■ WORK REQUEST:
Wherever the word "reference" occurs in the lines below, copy the whole line.

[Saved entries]
* * *

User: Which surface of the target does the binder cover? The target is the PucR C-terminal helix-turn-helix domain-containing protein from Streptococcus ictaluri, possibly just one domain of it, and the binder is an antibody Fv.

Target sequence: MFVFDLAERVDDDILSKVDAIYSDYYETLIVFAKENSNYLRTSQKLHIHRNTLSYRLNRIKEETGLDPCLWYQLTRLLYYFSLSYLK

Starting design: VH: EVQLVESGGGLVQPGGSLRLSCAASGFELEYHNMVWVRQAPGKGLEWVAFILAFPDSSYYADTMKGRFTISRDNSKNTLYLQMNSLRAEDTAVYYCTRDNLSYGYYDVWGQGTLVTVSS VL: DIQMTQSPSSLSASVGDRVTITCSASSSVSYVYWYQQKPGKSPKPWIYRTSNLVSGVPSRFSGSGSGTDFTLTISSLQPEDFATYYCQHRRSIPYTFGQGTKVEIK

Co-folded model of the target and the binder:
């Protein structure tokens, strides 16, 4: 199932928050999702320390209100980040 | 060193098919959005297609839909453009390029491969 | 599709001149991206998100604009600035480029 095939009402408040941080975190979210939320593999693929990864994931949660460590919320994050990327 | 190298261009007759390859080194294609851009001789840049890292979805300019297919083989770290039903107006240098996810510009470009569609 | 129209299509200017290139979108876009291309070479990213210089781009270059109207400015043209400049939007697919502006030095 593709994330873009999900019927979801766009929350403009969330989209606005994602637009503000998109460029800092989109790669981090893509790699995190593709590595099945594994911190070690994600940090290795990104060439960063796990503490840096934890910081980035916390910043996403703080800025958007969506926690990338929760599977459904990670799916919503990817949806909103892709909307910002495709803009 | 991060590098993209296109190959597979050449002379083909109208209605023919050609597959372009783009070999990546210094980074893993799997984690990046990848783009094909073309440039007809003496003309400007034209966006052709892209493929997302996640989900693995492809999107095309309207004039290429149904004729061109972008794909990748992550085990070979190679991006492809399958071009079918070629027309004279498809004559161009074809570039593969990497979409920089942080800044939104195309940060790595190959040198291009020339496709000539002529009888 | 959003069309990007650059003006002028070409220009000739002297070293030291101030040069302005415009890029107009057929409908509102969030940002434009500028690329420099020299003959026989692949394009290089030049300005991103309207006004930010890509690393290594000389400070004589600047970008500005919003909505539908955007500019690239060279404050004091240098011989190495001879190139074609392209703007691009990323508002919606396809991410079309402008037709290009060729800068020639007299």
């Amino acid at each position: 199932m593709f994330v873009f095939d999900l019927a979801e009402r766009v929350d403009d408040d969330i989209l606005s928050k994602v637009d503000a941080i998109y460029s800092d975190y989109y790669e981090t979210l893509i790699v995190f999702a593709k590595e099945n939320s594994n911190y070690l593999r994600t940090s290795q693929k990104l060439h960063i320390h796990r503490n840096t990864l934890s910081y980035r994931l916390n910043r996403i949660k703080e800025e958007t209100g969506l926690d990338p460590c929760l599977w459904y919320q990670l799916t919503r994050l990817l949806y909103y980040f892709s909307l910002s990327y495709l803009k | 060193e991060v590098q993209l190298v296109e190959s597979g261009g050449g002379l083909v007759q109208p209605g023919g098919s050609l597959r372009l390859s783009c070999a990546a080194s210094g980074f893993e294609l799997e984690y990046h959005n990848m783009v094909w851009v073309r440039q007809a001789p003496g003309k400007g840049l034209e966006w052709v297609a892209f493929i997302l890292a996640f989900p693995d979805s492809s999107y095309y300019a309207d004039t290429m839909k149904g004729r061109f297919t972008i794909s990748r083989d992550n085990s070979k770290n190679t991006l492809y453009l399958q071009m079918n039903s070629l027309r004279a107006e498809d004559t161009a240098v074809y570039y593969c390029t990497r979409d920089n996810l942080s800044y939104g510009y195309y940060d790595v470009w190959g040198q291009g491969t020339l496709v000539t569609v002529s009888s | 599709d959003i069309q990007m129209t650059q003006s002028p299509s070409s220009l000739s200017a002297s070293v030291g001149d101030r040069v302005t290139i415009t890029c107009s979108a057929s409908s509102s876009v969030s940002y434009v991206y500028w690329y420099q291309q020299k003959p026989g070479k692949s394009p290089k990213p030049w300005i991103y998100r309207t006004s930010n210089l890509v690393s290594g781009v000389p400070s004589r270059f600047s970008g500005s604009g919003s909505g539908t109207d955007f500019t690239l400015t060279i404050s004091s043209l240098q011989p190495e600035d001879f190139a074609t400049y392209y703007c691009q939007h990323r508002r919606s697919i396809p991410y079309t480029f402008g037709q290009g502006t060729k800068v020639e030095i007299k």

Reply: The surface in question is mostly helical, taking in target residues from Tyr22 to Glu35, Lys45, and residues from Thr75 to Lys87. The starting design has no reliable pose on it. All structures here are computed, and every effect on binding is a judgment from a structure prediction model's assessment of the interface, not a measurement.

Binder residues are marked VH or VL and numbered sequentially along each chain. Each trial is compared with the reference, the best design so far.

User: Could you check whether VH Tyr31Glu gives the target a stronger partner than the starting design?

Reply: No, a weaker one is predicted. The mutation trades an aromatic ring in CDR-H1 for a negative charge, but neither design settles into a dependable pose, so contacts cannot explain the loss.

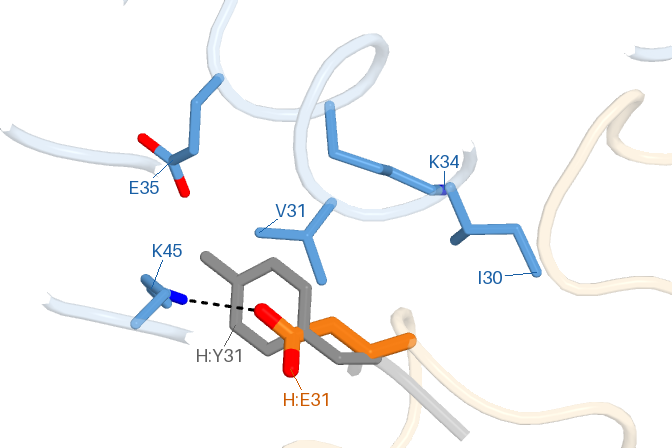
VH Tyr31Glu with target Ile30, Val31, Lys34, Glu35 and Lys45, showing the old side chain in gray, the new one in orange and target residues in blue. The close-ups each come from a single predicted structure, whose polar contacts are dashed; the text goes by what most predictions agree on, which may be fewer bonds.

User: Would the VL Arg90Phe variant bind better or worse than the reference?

* * *

■ SOLUTION FOR THIS TASK:
Binder residues are marked VH or VL and numbered sequentially along each chain. Each trial is compared with the reference, the best design so far.
User: Would the VL Arg90Phe variant bind better or worse than the reference?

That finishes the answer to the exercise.